(Data excerpts)

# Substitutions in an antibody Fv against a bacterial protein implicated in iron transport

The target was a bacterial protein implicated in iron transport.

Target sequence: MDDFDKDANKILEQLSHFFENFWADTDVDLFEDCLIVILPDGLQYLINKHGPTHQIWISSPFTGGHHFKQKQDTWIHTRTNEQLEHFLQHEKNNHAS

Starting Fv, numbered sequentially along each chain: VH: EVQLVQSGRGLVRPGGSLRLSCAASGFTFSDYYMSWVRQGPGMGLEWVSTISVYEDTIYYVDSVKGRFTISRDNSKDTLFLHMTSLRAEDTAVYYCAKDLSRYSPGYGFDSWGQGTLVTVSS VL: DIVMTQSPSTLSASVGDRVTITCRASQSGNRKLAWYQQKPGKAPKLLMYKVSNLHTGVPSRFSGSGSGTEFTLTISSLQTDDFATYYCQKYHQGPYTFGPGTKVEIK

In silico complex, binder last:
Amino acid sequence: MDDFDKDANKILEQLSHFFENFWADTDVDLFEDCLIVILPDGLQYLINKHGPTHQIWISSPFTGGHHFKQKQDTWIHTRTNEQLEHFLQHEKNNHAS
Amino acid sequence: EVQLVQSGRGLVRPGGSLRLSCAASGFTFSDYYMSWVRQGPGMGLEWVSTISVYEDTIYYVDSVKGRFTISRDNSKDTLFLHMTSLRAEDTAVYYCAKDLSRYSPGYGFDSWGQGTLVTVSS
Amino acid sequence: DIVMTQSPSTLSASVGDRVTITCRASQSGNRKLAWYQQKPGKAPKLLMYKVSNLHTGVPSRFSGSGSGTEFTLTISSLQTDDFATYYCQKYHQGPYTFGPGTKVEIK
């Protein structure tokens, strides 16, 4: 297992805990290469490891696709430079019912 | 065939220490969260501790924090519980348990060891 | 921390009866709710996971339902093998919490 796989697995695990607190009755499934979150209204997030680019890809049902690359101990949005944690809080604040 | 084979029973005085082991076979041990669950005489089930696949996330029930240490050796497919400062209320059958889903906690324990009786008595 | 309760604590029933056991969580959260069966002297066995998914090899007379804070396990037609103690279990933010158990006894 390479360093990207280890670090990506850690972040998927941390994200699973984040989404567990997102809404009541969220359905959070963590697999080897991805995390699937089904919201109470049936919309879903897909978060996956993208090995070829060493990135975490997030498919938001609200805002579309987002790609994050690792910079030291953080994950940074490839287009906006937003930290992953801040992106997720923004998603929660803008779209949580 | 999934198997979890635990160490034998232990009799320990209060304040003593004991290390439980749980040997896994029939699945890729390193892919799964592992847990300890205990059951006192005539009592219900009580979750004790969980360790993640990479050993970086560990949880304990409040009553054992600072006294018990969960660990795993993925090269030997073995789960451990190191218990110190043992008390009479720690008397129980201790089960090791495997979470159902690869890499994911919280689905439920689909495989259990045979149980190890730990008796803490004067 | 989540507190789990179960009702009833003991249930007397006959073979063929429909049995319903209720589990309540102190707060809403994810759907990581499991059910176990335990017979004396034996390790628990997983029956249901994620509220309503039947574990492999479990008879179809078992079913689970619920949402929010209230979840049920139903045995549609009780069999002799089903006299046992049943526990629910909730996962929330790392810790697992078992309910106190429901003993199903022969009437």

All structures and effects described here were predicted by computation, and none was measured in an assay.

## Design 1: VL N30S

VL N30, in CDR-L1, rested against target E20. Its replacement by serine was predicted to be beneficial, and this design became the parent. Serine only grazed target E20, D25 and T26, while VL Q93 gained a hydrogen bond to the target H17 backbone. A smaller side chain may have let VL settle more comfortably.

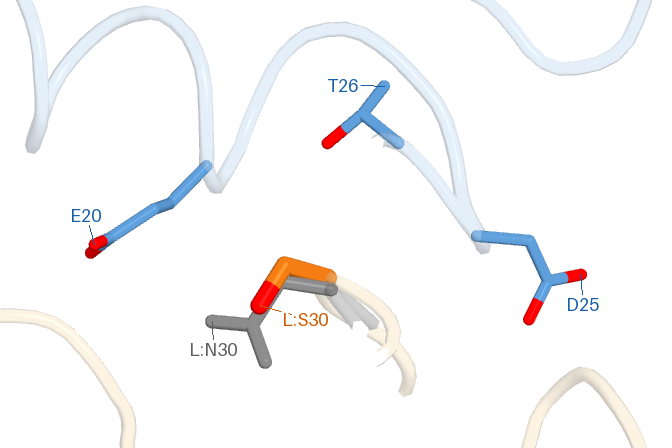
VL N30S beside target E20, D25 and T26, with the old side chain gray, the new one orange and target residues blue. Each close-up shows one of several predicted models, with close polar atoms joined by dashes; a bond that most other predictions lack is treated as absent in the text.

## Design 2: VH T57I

(End Data excerpts)

Transcribe each record exactly as it stands, setting aside any pictures.

# Substitutions in an antibody Fv against a bacterial protein implicated in iron transport

The target was a bacterial protein implicated in iron transport.

Target sequence: MDDFDKDANKILEQLSHFFENFWADTDVDLFEDCLIVILPDGLQYLINKHGPTHQIWISSPFTGGHHFKQKQDTWIHTRTNEQLEHFLQHEKNNHAS

Starting Fv, numbered sequentially along each chain: VH: EVQLVQSGRGLVRPGGSLRLSCAASGFTFSDYYMSWVRQGPGMGLEWVSTISVYEDTIYYVDSVKGRFTISRDNSKDTLFLHMTSLRAEDTAVYYCAKDLSRYSPGYGFDSWGQGTLVTVSS VL: DIVMTQSPSTLSASVGDRVTITCRASQSGNRKLAWYQQKPGKAPKLLMYKVSNLHTGVPSRFSGSGSGTEFTLTISSLQTDDFATYYCQKYHQGPYTFGPGTKVEIK

In silico complex, binder last:
Amino acid sequence: MDDFDKDANKILEQLSHFFENFWADTDVDLFEDCLIVILPDGLQYLINKHGPTHQIWISSPFTGGHHFKQKQDTWIHTRTNEQLEHFLQHEKNNHAS
Amino acid sequence: EVQLVQSGRGLVRPGGSLRLSCAASGFTFSDYYMSWVRQGPGMGLEWVSTISVYEDTIYYVDSVKGRFTISRDNSKDTLFLHMTSLRAEDTAVYYCAKDLSRYSPGYGFDSWGQGTLVTVSS
Amino acid sequence: DIVMTQSPSTLSASVGDRVTITCRASQSGNRKLAWYQQKPGKAPKLLMYKVSNLHTGVPSRFSGSGSGTEFTLTISSLQTDDFATYYCQKYHQGPYTFGPGTKVEIK
């Protein structure tokens, strides 16, 4: 297992805990290469490891696709430079019912 | 065939220490969260501790924090519980348990060891 | 921390009866709710996971339902093998919490 796989697995695990607190009755499934979150209204997030680019890809049902690359101990949005944690809080604040 | 084979029973005085082991076979041990669950005489089930696949996330029930240490050796497919400062209320059958889903906690324990009786008595 | 309760604590029933056991969580959260069966002297066995998914090899007379804070396990037609103690279990933010158990006894 390479360093990207280890670090990506850690972040998927941390994200699973984040989404567990997102809404009541969220359905959070963590697999080897991805995390699937089904919201109470049936919309879903897909978060996956993208090995070829060493990135975490997030498919938001609200805002579309987002790609994050690792910079030291953080994950940074490839287009906006937003930290992953801040992106997720923004998603929660803008779209949580 | 999934198997979890635990160490034998232990009799320990209060304040003593004991290390439980749980040997896994029939699945890729390193892919799964592992847990300890205990059951006192005539009592219900009580979750004790969980360790993640990479050993970086560990949880304990409040009553054992600072006294018990969960660990795993993925090269030997073995789960451990190191218990110190043992008390009479720690008397129980201790089960090791495997979470159902690869890499994911919280689905439920689909495989259990045979149980190890730990008796803490004067 | 989540507190789990179960009702009833003991249930007397006959073979063929429909049995319903209720589990309540102190707060809403994810759907990581499991059910176990335990017979004396034996390790628990997983029956249901994620509220309503039947574990492999479990008879179809078992079913689970619920949402929010209230979840049920139903045995549609009780069999002799089903006299046992049943526990629910909730996962929330790392810790697992078992309910106190429901003993199903022969009437």

All structures and effects described here were predicted by computation, and none was measured in an assay.

## Design 1: VL N30S

VL N30, in CDR-L1, rested against target E20. Its replacement by serine was predicted to be beneficial, and this design became the parent. Serine only grazed target E20, D25 and T26, while VL Q93 gained a hydrogen bond to the target H17 backbone. A smaller side chain may have let VL settle more comfortably.

VL N30S beside target E20, D25 and T26, with the old side chain gray, the new one orange and target residues blue. Each close-up shows one of several predicted models, with close polar atoms joined by dashes; a bond that most other predictions lack is treated as absent in the text.

## Design 2: VH T57I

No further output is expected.